Animal of the Month
November 2022

Name: American Pika

Class: Mammalia
Order: Lagomorpha
Family: Ochtonidae
Genus: Ochotona
Species: O. princeps

Number of Subspecies: 5

Small, round, furry body; large, rounded ears, small snout, two black eyes; four legs with fingered paws.

Weight: About 6 ounces.
Size: 6.4-8.5 inches.
Color(s): Brown, with hints of gray.
Behavior: Diurnal, territorial.
Preferred Habitat: Cool, mountainous regions.
Range: Western United States and Canada.
Diet:Plants including fireweed, grass, sedge, and thistles.
Lifespan: 4-7 years.

Status: Least Concern

Are you the sort of person who dislikes hot temperatures? If so, perhaps you can relate to the small but spirited American pika! One of fifty species of Pika, the adorable American Pika is native to the mountains of the western United States and Canada.

American pikas are cousins of rabbits. American pikas are sensitive to high temperatures; in fact, six hours in 77.9 °F can be lethal to them! This is largely why they stick to high elevation plains and rock formations near alpine forests. When the day becomes particularly hot, pikas will withdraw into shade to keep cool until the temperature drops.

American Pikas spend their days foraging in the mountains for an assortment of plants, including thistles, fireweed, grass, and sedge. They keep vigilant watch against predators, including eagles, hawks, coyotes, foxes, weasels and bobcats. American pikas carve out territories called home ranges, which can be a whopping 410-709 square meters large! The home ranges of different pikas will often overlap; a pika will act to defend only about 55% of its territory depending on access to food. It is common for pikas to intrude on one-another's turf, though this is usually done when the resident pika is not active. If an intruder is caught, a pika will fight to defend its space, especially if the intruder is unfamiliar or of the same sex.

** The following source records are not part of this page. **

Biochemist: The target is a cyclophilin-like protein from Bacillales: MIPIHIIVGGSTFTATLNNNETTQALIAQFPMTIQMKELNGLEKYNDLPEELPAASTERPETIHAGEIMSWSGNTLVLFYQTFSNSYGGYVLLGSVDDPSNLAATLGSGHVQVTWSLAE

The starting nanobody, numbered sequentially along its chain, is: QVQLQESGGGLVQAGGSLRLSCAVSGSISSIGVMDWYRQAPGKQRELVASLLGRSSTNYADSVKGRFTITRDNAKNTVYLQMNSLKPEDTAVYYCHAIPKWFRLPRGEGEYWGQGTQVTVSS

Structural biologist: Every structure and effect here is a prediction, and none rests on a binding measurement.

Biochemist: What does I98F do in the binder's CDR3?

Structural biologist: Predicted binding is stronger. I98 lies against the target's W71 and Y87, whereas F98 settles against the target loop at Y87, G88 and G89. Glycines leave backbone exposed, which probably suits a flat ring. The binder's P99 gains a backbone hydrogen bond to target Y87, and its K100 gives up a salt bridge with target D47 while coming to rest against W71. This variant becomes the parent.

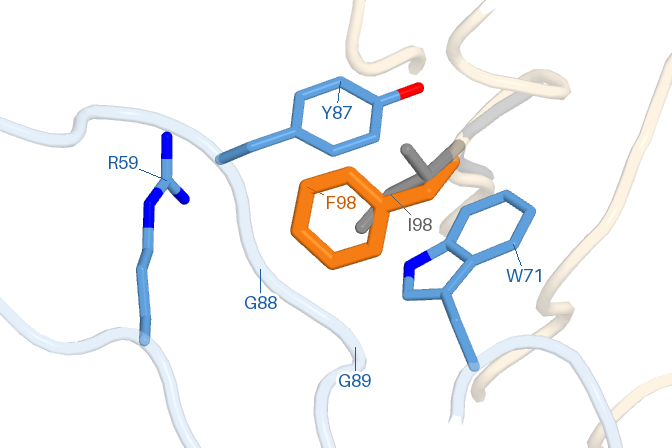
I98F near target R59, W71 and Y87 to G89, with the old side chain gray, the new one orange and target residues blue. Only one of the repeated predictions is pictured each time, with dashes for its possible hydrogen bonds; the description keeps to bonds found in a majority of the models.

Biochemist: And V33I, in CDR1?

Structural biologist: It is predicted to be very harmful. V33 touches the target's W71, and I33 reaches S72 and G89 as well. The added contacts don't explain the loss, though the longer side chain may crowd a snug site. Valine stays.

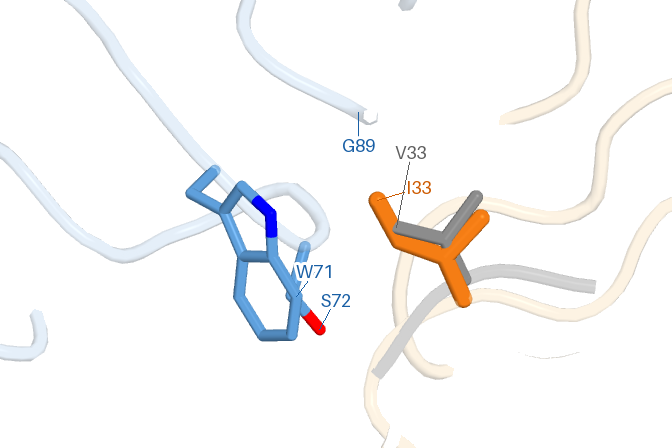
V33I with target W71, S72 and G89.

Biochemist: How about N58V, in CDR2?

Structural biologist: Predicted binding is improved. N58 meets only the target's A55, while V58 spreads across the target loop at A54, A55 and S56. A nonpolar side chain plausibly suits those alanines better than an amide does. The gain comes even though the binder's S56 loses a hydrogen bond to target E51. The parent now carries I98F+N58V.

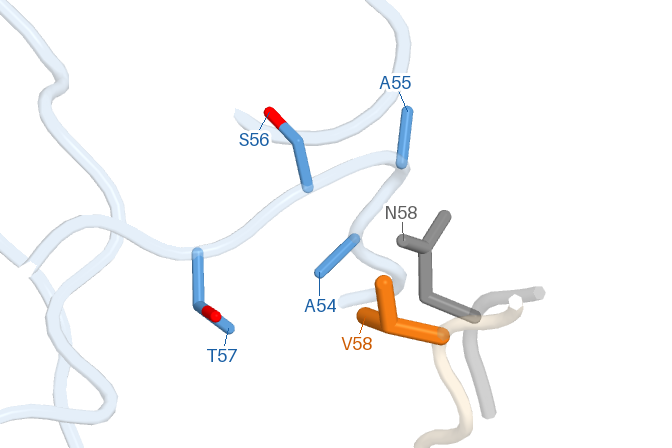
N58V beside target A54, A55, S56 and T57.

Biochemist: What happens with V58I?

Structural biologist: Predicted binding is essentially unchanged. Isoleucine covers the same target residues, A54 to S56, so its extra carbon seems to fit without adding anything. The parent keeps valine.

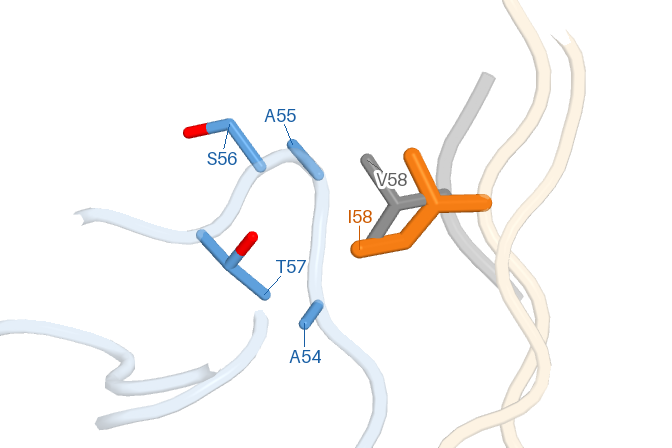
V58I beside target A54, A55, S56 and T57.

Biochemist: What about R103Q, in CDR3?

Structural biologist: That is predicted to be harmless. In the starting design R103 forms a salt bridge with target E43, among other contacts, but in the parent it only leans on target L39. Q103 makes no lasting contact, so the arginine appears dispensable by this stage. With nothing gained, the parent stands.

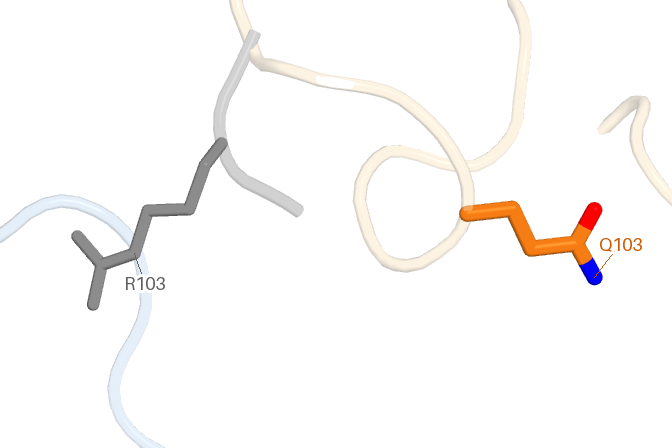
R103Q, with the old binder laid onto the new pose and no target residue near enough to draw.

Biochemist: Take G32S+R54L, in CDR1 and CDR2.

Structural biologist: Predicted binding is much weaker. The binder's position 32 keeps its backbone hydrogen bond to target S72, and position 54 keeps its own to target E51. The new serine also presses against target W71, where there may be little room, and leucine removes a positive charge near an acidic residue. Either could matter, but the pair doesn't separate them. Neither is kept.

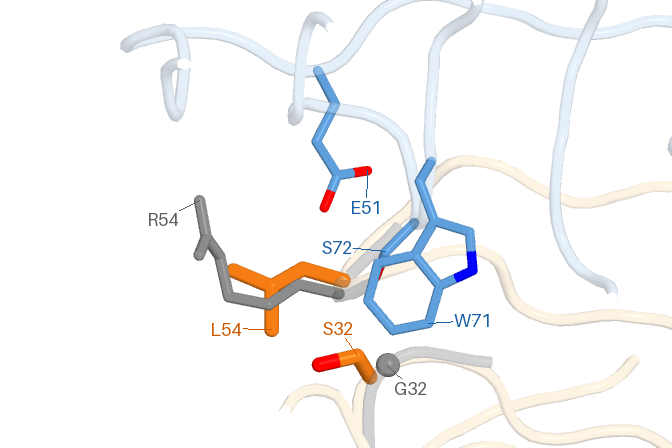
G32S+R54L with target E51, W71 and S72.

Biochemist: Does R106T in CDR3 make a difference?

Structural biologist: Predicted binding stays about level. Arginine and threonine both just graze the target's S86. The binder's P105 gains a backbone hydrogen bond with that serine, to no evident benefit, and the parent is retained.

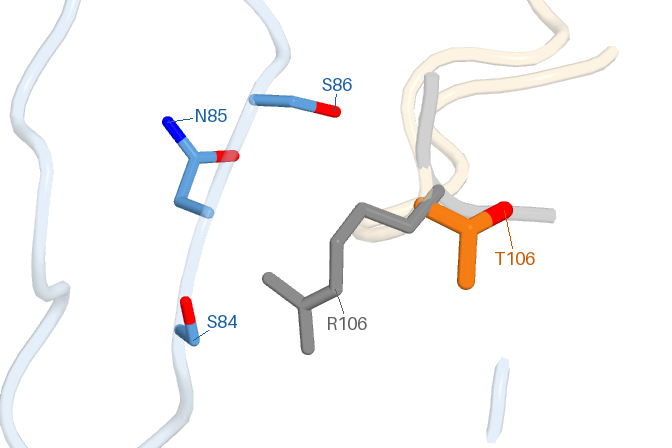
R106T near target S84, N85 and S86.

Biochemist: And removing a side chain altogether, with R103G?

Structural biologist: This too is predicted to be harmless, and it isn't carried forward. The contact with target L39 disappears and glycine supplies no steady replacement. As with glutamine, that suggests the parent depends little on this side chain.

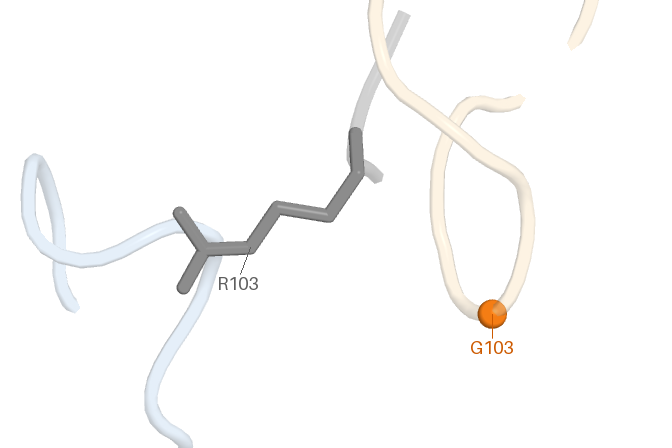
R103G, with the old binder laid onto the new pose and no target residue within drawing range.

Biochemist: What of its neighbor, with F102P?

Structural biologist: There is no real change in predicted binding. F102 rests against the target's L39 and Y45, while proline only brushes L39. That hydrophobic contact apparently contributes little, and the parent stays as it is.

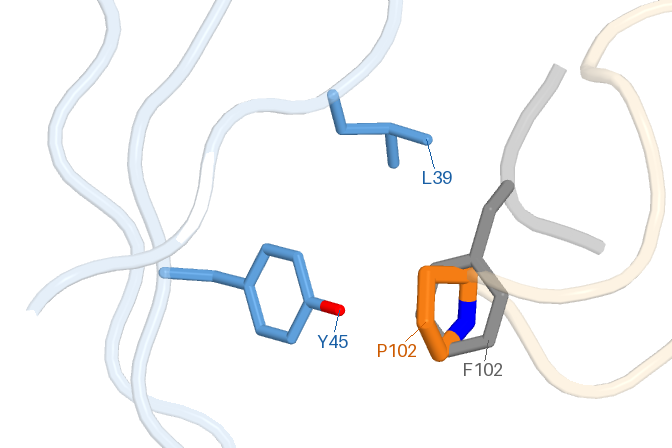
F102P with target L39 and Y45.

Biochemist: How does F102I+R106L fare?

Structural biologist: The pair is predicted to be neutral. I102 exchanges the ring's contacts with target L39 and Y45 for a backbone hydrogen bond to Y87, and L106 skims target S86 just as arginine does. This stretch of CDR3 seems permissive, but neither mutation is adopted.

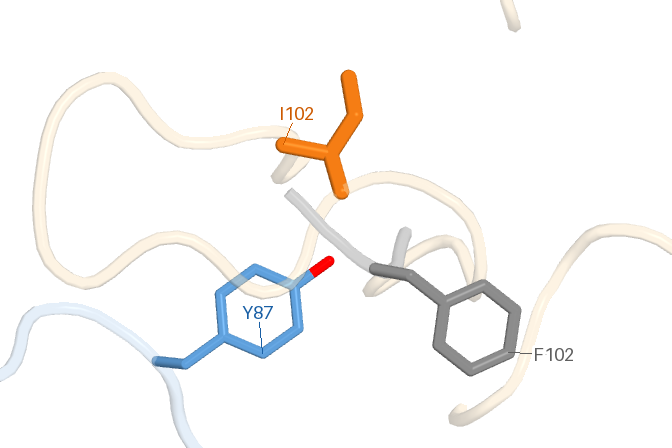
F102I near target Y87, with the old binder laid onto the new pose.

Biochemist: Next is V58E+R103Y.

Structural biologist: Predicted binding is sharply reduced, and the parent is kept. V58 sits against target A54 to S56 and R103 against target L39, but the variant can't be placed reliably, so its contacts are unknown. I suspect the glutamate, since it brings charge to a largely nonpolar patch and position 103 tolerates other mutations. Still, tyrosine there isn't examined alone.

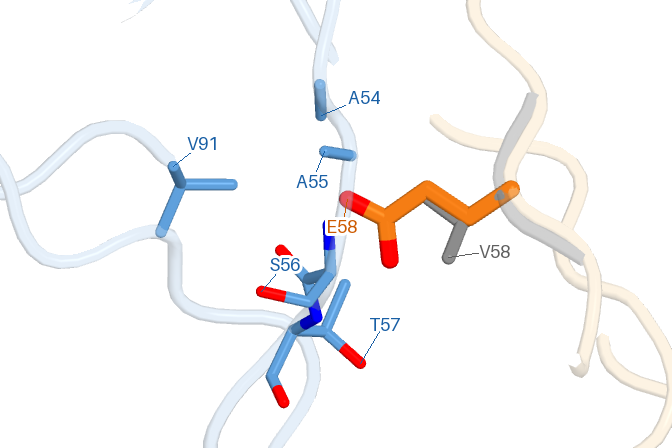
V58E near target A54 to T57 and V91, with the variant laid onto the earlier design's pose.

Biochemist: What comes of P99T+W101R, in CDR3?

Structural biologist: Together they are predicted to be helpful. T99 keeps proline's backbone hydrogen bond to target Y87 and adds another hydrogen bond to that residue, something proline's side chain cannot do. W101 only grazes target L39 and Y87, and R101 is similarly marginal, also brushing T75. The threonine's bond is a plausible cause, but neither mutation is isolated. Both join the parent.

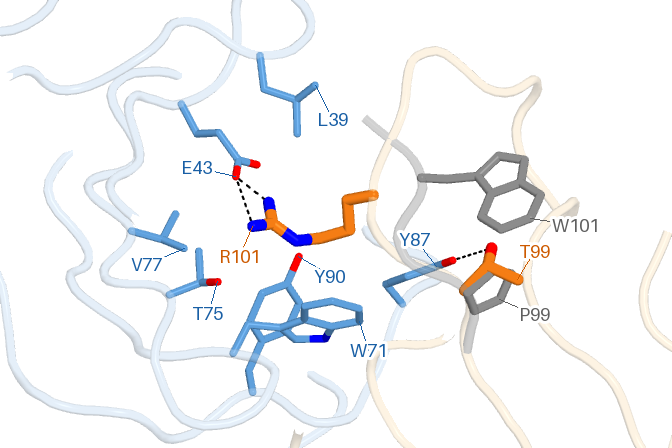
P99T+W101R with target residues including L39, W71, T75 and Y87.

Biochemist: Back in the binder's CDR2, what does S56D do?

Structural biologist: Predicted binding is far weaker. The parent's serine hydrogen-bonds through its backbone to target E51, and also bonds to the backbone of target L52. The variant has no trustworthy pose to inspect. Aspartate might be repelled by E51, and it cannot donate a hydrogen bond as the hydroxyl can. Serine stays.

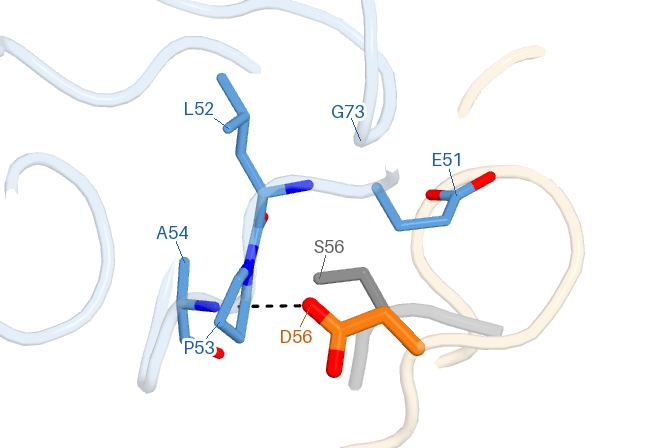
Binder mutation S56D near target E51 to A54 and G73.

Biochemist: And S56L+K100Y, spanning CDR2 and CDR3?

These complicated pika politics don't always result in conflict. Pikas will chirp and sing to each other to attract mates or warn against predators. Also, when pikas of the opposite sex are neighbors, they might become mated pairs! If there is more than one male in the area, the female will choose her own mate. Mating usually occurs during March at lower elevations, or from April through June at higher elevations. A female will have a litter of around three little pikas, which weigh only ten or twelve grams at birth! After four weeks, the babies will be weaned and start to disperse to find their own home ranges.

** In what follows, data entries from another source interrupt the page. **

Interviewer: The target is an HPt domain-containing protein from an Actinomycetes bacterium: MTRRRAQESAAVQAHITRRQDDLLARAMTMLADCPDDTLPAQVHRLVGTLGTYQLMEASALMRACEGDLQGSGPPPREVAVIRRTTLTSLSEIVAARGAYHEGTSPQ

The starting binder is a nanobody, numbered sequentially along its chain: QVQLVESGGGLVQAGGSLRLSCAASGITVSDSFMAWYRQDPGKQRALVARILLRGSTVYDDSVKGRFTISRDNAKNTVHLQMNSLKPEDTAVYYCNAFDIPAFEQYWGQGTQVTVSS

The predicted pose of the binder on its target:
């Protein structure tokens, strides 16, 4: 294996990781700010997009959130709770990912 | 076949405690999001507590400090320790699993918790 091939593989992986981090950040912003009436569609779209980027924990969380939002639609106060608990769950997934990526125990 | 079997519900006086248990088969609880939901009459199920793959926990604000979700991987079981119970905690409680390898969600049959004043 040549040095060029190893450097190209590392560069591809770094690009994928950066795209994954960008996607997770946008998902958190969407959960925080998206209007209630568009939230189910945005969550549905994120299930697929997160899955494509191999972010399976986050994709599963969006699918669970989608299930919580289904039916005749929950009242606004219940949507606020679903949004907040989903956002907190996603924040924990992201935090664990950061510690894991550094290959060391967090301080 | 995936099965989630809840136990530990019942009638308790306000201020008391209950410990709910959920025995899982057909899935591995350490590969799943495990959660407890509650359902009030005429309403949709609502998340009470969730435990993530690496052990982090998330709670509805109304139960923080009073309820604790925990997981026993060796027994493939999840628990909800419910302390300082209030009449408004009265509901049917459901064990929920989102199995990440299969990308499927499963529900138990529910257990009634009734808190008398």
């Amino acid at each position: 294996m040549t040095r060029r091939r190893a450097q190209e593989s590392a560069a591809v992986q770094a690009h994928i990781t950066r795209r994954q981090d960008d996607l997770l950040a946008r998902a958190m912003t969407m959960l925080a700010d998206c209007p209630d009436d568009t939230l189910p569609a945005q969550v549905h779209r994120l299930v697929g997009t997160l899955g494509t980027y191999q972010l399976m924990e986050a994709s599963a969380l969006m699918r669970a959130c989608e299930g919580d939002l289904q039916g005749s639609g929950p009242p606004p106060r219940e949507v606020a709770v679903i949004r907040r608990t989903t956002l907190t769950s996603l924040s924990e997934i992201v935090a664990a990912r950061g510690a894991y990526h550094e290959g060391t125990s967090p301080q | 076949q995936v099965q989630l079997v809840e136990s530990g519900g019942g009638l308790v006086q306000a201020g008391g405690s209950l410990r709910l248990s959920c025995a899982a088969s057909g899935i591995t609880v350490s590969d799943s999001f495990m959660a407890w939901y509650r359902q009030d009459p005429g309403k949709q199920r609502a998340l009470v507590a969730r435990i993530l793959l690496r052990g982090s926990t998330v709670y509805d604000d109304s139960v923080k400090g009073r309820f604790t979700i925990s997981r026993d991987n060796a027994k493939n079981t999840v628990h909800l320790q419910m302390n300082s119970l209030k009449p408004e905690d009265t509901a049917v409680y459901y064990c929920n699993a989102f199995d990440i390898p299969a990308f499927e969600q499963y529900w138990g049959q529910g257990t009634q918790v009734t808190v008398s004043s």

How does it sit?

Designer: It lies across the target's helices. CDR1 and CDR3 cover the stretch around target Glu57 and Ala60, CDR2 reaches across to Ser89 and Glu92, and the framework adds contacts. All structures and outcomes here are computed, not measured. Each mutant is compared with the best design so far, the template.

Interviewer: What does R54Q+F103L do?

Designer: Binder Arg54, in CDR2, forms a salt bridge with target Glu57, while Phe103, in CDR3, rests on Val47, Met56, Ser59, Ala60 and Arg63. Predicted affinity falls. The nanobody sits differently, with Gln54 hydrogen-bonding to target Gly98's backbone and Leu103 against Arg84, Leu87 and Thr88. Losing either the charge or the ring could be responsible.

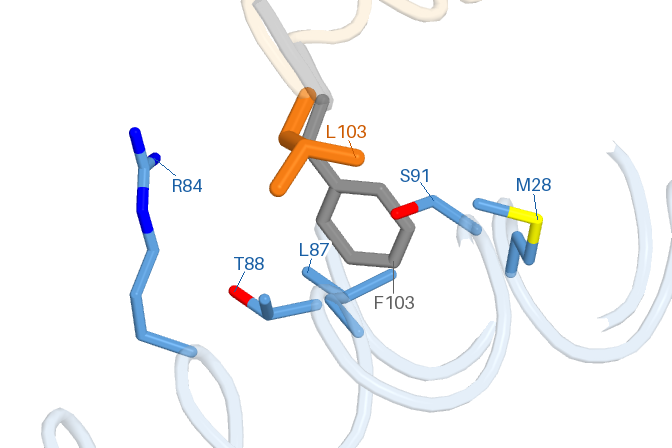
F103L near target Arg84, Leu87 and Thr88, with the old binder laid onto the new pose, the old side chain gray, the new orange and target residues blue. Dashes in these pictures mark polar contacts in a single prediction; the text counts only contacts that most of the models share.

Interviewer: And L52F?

American pikas are currently classed as Least Concern. Their numbers appear to be strong in the wild; with that said, they are facing increased pressure due to climate change. Scientists are starting to notice pikas declining from their historic ranges. As the average temperature rises, it becomes harder and harder for American pikas to function outside. Some predict this will push the pikas to migrate to higher elevations, though many populations cannot do this easily due to the fragmented nature of their dispersal. If the temperatures continue to rise, life could become intolerable for the little pikas. Some fear that the pika could be the first species ever to go extinct due to human-driven climate change.

There are many people, however, who are sounding the alarm on the pika's plight. The Craighead Institute, in collaboration with other organizations, has been running research of pika populations in Montana. Colorado has also launched the Colorado Pika Project, encouraging people to help track pikas with their Pika Patrol app! As more scientists and civilians come together, we can create a safety net for our adorable mountain neighbors.

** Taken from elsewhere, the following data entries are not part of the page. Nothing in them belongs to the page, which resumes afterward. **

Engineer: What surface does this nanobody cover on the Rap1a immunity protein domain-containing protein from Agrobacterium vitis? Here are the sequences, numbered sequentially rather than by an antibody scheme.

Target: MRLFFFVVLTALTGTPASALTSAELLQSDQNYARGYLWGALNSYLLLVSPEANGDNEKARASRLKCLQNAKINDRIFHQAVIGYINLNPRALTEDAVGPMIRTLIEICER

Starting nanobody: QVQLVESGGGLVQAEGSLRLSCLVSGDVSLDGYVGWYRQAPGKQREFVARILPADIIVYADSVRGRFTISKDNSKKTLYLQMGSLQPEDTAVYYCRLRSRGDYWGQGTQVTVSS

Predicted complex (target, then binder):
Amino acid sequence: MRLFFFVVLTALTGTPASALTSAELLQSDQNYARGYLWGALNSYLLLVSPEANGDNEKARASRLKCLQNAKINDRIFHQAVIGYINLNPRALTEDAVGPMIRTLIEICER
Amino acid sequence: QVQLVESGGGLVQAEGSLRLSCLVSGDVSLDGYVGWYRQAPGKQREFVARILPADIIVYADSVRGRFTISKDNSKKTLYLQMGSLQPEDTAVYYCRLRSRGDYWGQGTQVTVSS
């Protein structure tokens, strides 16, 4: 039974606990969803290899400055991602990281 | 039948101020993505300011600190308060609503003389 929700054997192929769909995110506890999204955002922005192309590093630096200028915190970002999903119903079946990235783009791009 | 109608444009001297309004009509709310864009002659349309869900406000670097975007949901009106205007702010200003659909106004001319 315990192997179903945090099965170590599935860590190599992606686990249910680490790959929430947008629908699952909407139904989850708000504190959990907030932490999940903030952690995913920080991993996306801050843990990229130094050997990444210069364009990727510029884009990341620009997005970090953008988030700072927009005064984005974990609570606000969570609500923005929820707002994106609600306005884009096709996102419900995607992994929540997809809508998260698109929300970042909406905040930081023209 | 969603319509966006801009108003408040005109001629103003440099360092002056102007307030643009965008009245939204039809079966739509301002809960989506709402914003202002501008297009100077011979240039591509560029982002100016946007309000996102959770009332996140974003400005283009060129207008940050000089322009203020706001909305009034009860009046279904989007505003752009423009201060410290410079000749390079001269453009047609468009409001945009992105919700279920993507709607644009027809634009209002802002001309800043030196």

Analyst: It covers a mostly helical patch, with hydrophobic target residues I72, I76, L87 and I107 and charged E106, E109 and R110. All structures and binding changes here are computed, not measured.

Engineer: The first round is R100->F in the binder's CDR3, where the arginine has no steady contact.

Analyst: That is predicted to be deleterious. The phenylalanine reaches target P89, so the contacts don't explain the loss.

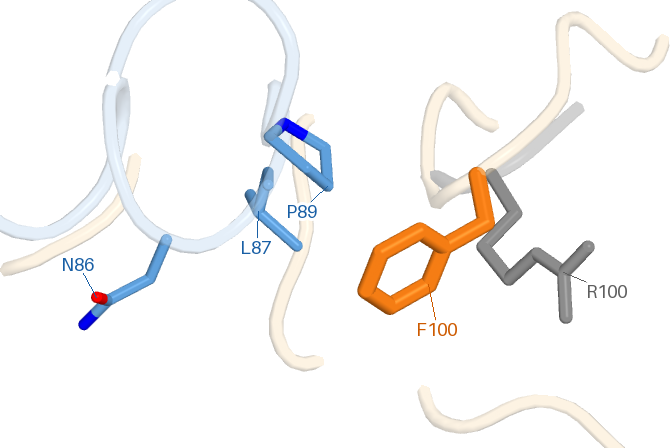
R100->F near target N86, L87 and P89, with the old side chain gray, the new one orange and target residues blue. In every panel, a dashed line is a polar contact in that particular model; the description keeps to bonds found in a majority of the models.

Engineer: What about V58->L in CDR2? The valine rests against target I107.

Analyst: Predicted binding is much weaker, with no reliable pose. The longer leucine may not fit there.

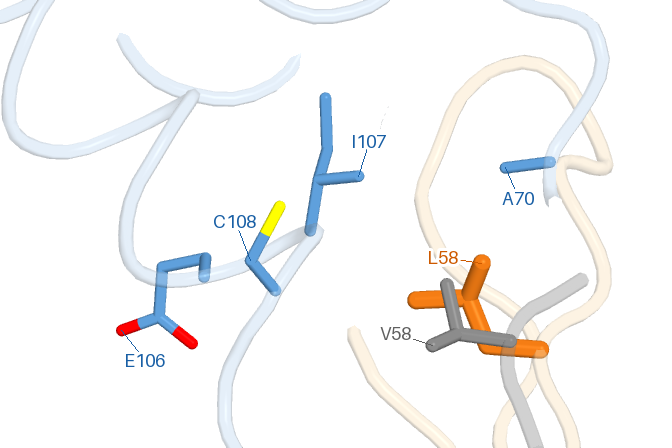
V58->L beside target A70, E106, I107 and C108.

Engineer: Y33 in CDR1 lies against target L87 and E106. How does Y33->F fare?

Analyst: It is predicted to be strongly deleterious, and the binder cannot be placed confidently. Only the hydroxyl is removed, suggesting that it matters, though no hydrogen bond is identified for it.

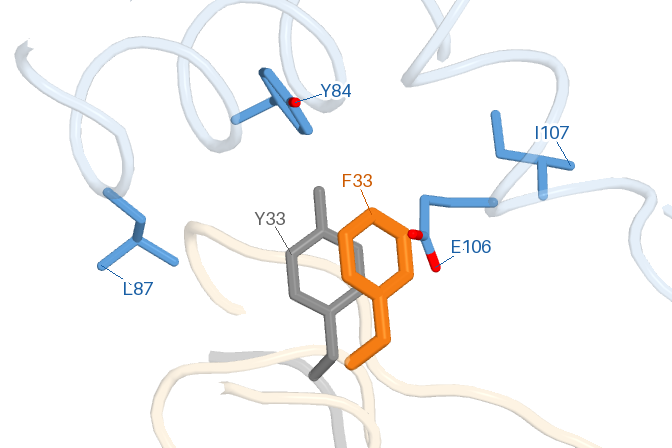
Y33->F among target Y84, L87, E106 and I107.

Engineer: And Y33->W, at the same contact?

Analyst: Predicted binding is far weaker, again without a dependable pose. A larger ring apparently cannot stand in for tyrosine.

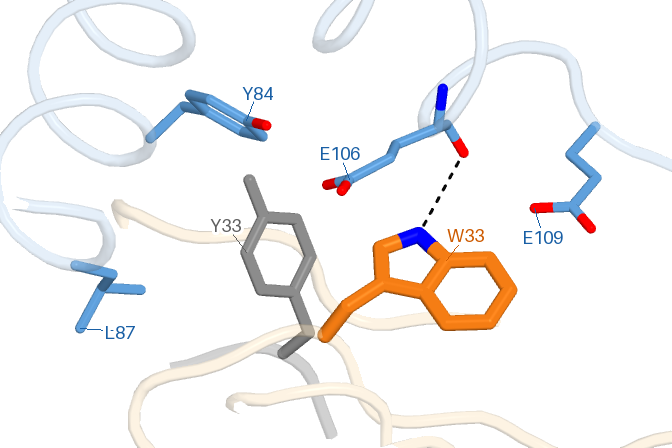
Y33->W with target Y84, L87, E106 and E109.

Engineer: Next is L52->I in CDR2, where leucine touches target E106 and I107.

To learn more about the American Pika and how you can help, check out the following links!

Craighead Institute - A coalition of citizen scientists researching and protecting wildlife in Montana

Colorado Pika Project - A research project dedicated to understanding and protecting Colorado pikas!

You can also be a huge help to American pikas if you take the following steps:

  • Drive less! Try to bike or walk more often instead of driving a car.
  • Inspect your house to see how you can use less electricity! Are you leaving lights on when you don't need to? Or leaving phone chargers plugged in when not charging a phone?
  • Write to your representatives and urge them to take stronger action on climate change!
  • Tell everyone you know! The more people know there's a problem, the more support we can raise for the pika (and millions of other species!)